Production designer Victoria (Vita) Tzykun was born in the Ukraine, but she was raised in Israel, where she and her family lived during the first Gulf War. She says she was able to draw from these experiences in creating sets and costumes for the Lyric's war-torn production.
"I wanted to make it very clear that the Capulets and the Montagues looked different. So that nobody will get confused [with] who is who," says Tzykun. "I wanted to keep the Montagues in blacks and leathers and metallics, silvers. And the Capulets are going to go much more in khaki, camo."
Interview Highlights: Production Designer Vita Tzykun
On the fragile love of Romeo and Juliet
I Capuleti e i Montecchi [The Capulets and the Montagues] is actually based on early Italian sources that Shakespeare then used to create his Romeo and Juliet. There is no balcony scene. It is not Romeo and Juliet; it was not written by Shakespeare.
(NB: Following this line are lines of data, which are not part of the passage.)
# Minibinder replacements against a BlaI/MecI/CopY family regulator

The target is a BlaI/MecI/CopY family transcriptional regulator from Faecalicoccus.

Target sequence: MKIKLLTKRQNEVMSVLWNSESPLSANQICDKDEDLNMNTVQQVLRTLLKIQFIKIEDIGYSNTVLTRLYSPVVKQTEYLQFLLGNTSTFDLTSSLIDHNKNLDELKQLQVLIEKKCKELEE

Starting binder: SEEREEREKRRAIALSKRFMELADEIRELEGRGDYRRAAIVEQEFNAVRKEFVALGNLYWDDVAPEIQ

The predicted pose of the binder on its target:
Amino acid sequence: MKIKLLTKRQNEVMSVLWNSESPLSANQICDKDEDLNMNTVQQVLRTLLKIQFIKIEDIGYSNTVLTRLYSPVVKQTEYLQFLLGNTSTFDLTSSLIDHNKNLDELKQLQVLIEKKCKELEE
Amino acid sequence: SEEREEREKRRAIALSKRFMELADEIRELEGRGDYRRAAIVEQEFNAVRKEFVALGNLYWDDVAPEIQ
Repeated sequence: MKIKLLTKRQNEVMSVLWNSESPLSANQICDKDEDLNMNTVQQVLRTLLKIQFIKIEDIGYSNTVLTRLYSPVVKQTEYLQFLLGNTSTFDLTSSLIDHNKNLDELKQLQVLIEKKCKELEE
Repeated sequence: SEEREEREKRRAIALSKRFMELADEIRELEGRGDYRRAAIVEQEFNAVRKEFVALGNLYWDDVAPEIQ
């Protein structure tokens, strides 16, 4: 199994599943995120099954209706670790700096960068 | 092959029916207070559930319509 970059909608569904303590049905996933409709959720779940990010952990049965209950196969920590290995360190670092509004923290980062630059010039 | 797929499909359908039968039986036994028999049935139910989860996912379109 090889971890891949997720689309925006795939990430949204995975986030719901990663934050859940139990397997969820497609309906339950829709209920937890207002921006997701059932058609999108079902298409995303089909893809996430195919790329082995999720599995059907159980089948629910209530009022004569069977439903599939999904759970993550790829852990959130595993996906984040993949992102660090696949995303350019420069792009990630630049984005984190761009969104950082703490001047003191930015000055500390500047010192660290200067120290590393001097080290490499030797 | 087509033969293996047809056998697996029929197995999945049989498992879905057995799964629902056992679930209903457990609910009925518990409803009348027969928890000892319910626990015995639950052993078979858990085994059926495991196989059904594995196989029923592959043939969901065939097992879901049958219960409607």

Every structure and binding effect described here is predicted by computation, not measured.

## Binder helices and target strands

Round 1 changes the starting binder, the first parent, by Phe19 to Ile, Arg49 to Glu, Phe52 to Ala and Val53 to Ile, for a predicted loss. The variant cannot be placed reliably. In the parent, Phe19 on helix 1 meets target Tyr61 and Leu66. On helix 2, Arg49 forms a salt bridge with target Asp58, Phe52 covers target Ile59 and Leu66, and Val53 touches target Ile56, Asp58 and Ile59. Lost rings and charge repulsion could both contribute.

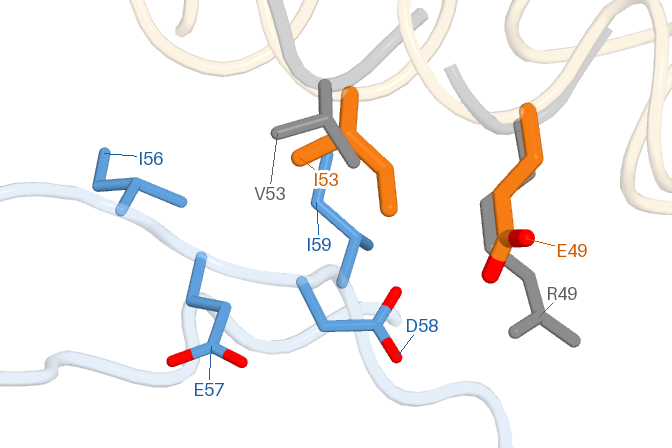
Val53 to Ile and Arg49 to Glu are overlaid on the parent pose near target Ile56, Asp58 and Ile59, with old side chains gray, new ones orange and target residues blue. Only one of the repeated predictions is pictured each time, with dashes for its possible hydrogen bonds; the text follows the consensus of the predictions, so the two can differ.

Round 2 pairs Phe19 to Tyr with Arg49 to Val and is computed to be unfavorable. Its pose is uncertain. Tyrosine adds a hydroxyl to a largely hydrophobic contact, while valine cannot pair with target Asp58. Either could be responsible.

It's an early folk, Italian story that concentrates much more on the conflict than it concentrates on the love. Even Romeo and Juliet constantly fight, up until the very end where, on their deathbed, they find peace eventually.
On a story that stays relevant today
This production, I think, is as relevant as it can be for our time and the state that our world is in today. Because on of the main themes of this production is the struggle of the individual to have a normal life in the midst of a war zone, and how fragile individual lives are up against the merciless machine of war.
On experiencing real war
When I was 12, I was in the Gulf War in Israel, and I had to sit with a gas mask on. Everywhere we went we had to carry our gas masks with us: to the theater, to the ballet class, to school. And then, you would be in the midst of shopping in the supermarket and then you would hear the air siren, and you had to run and look for cover anywhere you could and hope that you're going to get to that cover before the rocket falls.
So war is quite different than what you see on television, then what your kids play on video games. It is very, very painful to everybody who are involved, not just the soldiers who go and fight.
On an inescapable tomb
I feel like in this particular production what we're trying to show is how fragile the love of Romeo and Juliet is up against the giant war conglomerate. That's why it was very important for me to create a set that is towering and huge and looks like a giant tomb almost, like a giant, marble tomb, in which they are encased. The height was very important because I wanted to make it look like a grand tomb that is inescapable and always show the presence of the other side up above, so they can't just escape.
On making the audience think
I think the most exciting thing to me about the world I created is that I hope that it's going to connect with the people who see it so much that it's going to make them think twice, and evaluate twice every time they need to vote on a decision, or form an opinion when they see something on television, or read something on the news.
I think our job as designers is, the main job is to make the audience feel and think and I think that this production will absolutely definitely do that.
Victoria Tzykun talks about her work, in conversation with the Lyric Opera's director Deborah Sandler, on Wednesday, September 11, 2013, at 7 p.m. at The Jewish Community Center of Greater Kansas City, 5801 W 115 Street, Leawood, Kan., 913-327-8000.
The Lyric Opera of Kansas City presents The Capulets and the Montagues (I Capuleti e i Montecchi), September 21- 29, 2013, at the Kauffman Center for the Performing Arts, 1601 Broadway, Kansas City, Missouri. 816-931-2232.